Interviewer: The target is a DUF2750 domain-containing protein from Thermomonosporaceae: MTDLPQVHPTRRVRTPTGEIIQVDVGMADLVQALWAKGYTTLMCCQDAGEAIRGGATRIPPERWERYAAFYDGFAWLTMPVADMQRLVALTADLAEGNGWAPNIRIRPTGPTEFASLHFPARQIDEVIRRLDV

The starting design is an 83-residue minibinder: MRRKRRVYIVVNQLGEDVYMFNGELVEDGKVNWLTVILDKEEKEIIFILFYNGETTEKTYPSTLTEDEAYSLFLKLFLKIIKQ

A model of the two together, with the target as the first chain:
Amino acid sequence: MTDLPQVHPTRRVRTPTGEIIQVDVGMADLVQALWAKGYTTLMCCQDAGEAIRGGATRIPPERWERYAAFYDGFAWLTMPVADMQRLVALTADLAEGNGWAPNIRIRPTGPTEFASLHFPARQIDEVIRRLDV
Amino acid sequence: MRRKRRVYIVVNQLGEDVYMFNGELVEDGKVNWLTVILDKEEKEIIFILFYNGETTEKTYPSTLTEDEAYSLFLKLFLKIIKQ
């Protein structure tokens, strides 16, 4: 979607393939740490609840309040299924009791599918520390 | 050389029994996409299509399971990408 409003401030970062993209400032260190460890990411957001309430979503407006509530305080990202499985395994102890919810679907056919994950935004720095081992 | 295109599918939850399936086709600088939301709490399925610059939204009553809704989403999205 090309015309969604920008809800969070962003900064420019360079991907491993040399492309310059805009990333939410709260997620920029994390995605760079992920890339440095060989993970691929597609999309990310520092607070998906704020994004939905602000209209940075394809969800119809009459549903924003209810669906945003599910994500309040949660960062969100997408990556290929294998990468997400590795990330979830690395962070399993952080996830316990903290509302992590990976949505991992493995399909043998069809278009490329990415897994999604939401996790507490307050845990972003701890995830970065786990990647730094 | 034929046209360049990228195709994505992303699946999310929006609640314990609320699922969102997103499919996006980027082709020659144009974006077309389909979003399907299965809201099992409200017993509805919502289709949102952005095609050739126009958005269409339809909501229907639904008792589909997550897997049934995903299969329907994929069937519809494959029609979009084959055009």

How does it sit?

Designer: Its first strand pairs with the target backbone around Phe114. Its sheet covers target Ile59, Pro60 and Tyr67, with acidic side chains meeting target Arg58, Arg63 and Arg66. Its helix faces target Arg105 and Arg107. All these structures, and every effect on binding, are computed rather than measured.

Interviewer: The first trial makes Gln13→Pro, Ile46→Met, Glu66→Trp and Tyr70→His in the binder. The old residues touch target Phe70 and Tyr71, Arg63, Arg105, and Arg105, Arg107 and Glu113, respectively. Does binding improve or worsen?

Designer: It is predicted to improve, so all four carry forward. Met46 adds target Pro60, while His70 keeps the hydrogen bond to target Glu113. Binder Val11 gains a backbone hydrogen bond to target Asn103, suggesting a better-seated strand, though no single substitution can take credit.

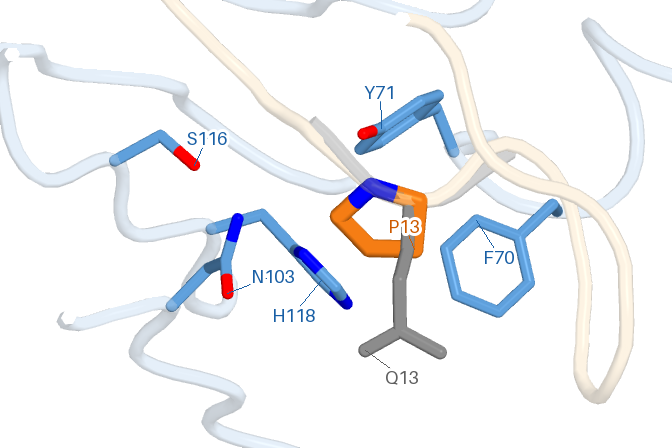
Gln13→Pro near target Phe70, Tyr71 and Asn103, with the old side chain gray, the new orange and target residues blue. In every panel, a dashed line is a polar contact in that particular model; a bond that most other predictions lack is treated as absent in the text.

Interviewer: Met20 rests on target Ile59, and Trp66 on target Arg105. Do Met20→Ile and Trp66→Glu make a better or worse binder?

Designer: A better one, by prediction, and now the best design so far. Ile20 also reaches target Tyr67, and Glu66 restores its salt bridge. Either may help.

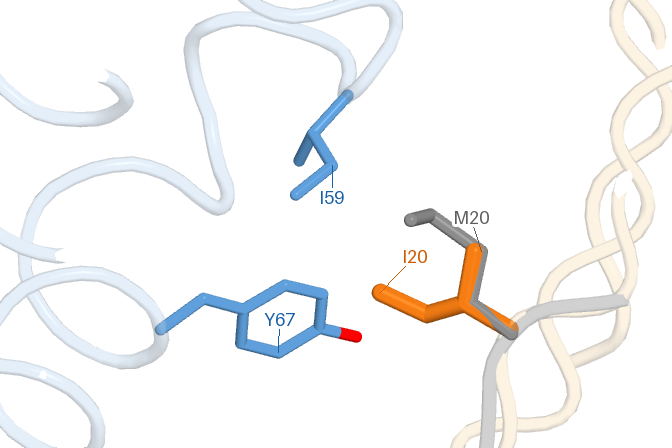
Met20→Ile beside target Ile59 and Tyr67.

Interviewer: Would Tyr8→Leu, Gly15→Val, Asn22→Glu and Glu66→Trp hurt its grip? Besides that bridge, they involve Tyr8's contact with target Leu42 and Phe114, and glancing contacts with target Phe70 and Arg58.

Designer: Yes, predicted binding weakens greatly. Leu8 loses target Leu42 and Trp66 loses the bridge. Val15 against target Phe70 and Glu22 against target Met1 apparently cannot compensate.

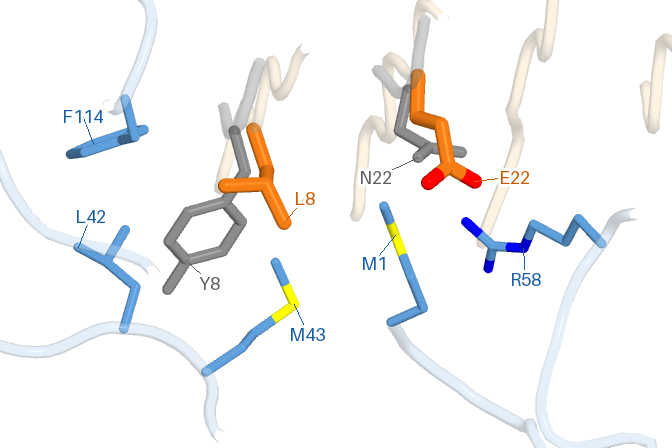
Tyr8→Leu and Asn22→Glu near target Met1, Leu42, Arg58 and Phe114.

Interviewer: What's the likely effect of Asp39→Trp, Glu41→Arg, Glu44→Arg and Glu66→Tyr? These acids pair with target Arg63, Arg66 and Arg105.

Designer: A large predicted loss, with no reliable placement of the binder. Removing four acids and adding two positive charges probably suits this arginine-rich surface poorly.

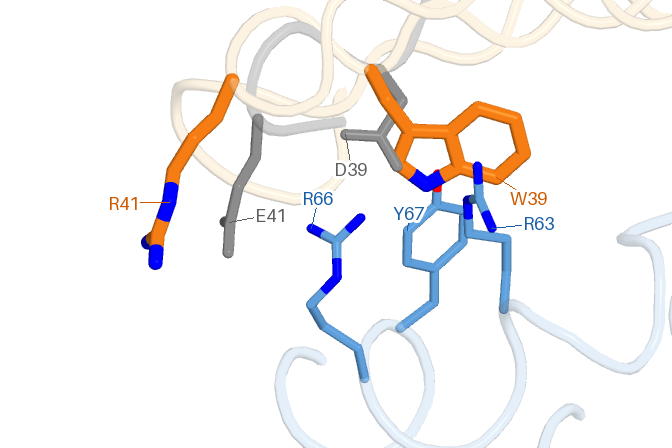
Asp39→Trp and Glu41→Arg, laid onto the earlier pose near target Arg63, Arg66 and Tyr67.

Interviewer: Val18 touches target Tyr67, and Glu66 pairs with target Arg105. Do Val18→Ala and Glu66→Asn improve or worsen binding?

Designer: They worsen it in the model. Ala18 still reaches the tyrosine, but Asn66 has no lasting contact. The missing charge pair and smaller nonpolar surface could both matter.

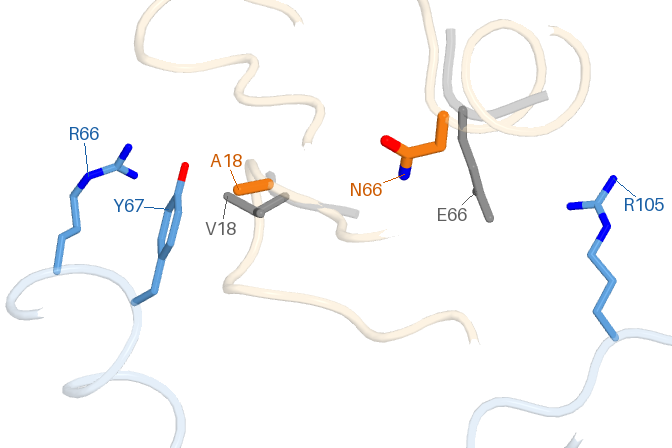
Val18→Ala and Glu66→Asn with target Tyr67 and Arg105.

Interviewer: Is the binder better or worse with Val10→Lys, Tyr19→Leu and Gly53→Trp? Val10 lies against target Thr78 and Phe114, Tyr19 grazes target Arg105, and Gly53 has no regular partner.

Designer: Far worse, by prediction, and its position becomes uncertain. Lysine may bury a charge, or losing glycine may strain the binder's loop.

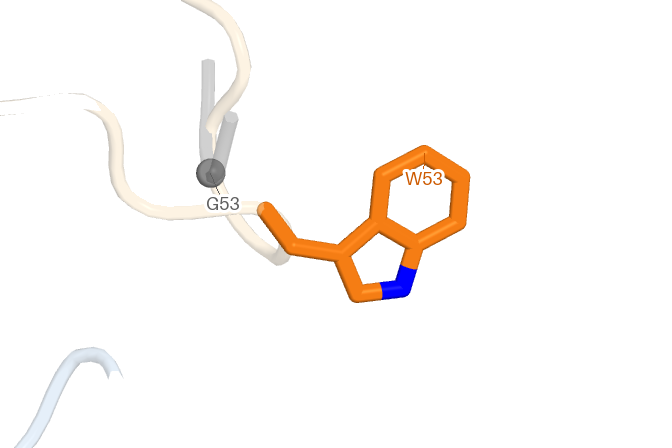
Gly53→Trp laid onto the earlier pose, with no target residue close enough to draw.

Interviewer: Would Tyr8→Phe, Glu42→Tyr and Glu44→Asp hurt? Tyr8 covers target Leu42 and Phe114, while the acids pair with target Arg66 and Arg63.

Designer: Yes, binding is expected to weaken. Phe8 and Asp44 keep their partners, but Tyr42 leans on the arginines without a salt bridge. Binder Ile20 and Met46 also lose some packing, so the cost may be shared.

> **Try it**: In the listing above, find the line containing "Gln13→Pro near target". Output it and every line after it up to and including the line containing "Designer: Yes, predicted", exactly, but skip the pictures.

> **Your solution**:
Gln13→Pro near target Phe70, Tyr71 and Asn103, with the old side chain gray, the new orange and target residues blue. In every panel, a dashed line is a polar contact in that particular model; a bond that most other predictions lack is treated as absent in the text.

Interviewer: Met20 rests on target Ile59, and Trp66 on target Arg105. Do Met20→Ile and Trp66→Glu make a better or worse binder?

Designer: A better one, by prediction, and now the best design so far. Ile20 also reaches target Tyr67, and Glu66 restores its salt bridge. Either may help.

Met20→Ile beside target Ile59 and Tyr67.

Interviewer: Would Tyr8→Leu, Gly15→Val, Asn22→Glu and Glu66→Trp hurt its grip? Besides that bridge, they involve Tyr8's contact with target Leu42 and Phe114, and glancing contacts with target Phe70 and Arg58.

Designer: Yes, predicted binding weakens greatly. Leu8 loses target Leu42 and Trp66 loses the bridge. Val15 against target Phe70 and Glu22 against target Met1 apparently cannot compensate.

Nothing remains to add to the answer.